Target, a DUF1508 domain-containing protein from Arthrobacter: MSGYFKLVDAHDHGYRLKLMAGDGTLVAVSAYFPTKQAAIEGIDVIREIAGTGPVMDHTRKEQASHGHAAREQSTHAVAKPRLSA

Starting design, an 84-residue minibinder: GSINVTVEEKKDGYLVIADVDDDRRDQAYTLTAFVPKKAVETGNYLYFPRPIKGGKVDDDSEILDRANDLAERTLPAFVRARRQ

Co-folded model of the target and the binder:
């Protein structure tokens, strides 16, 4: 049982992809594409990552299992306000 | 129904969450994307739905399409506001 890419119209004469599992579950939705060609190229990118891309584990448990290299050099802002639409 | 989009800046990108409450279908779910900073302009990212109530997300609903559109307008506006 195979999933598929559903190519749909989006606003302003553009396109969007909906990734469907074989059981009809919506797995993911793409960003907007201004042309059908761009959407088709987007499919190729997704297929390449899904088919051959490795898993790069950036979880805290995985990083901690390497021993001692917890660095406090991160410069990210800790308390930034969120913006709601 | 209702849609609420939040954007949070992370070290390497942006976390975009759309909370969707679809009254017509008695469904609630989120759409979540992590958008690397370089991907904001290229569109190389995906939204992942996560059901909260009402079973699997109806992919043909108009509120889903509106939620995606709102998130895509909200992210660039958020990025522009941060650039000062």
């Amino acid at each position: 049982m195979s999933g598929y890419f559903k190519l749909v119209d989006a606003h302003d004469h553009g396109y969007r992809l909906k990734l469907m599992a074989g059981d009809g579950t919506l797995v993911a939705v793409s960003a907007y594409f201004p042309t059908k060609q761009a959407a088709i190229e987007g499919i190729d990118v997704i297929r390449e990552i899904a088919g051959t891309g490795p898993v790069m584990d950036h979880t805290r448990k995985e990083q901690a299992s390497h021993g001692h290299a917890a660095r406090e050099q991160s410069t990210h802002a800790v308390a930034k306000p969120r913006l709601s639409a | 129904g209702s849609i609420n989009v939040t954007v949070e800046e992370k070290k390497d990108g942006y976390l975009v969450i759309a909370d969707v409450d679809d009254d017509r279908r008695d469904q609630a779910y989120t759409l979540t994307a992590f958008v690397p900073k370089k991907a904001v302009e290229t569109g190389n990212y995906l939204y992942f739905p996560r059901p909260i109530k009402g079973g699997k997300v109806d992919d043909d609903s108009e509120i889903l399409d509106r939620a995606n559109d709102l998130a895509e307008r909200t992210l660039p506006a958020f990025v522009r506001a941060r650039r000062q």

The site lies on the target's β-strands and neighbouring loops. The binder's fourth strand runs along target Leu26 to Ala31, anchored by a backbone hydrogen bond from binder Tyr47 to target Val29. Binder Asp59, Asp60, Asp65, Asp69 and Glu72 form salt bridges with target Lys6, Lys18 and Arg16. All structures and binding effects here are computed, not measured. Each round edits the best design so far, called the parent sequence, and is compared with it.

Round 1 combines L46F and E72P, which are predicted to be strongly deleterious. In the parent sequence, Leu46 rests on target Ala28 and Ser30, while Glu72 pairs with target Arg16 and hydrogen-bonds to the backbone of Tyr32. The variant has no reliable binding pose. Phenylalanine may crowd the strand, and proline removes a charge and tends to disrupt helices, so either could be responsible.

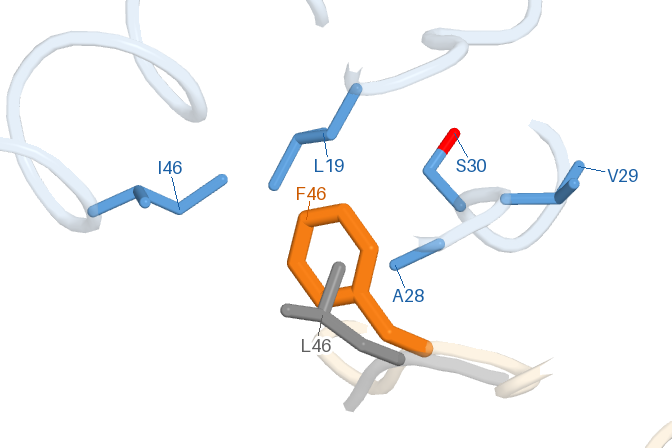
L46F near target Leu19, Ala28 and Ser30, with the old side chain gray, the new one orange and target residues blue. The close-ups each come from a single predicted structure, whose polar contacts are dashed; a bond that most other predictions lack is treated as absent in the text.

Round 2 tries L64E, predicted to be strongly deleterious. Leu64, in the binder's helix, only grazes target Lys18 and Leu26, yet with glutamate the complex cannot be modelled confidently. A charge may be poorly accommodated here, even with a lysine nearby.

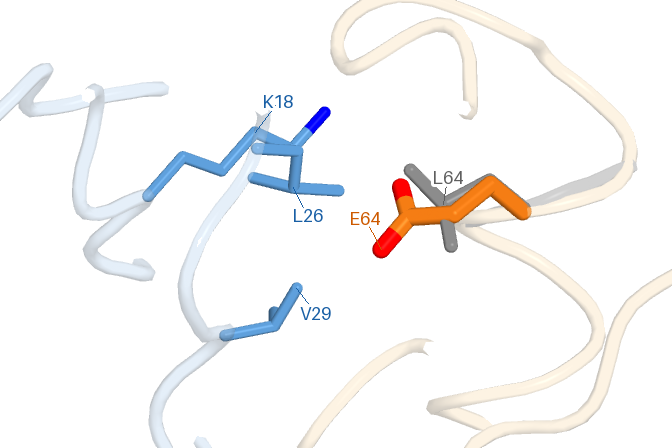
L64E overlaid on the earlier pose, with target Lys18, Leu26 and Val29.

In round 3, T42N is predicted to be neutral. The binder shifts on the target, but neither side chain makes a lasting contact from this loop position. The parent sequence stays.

WHAT YOU SHOULD DO → Write out the lines of the material from the one containing "L46F near target" through the last, exactly and only those. Leave every picture out.

TASK ANSWER →
L46F near target Leu19, Ala28 and Ser30, with the old side chain gray, the new one orange and target residues blue. The close-ups each come from a single predicted structure, whose polar contacts are dashed; a bond that most other predictions lack is treated as absent in the text.

Round 2 tries L64E, predicted to be strongly deleterious. Leu64, in the binder's helix, only grazes target Lys18 and Leu26, yet with glutamate the complex cannot be modelled confidently. A charge may be poorly accommodated here, even with a lysine nearby.

L64E overlaid on the earlier pose, with target Lys18, Leu26 and Val29.

In round 3, T42N is predicted to be neutral. The binder shifts on the target, but neither side chain makes a lasting contact from this loop position. The parent sequence stays.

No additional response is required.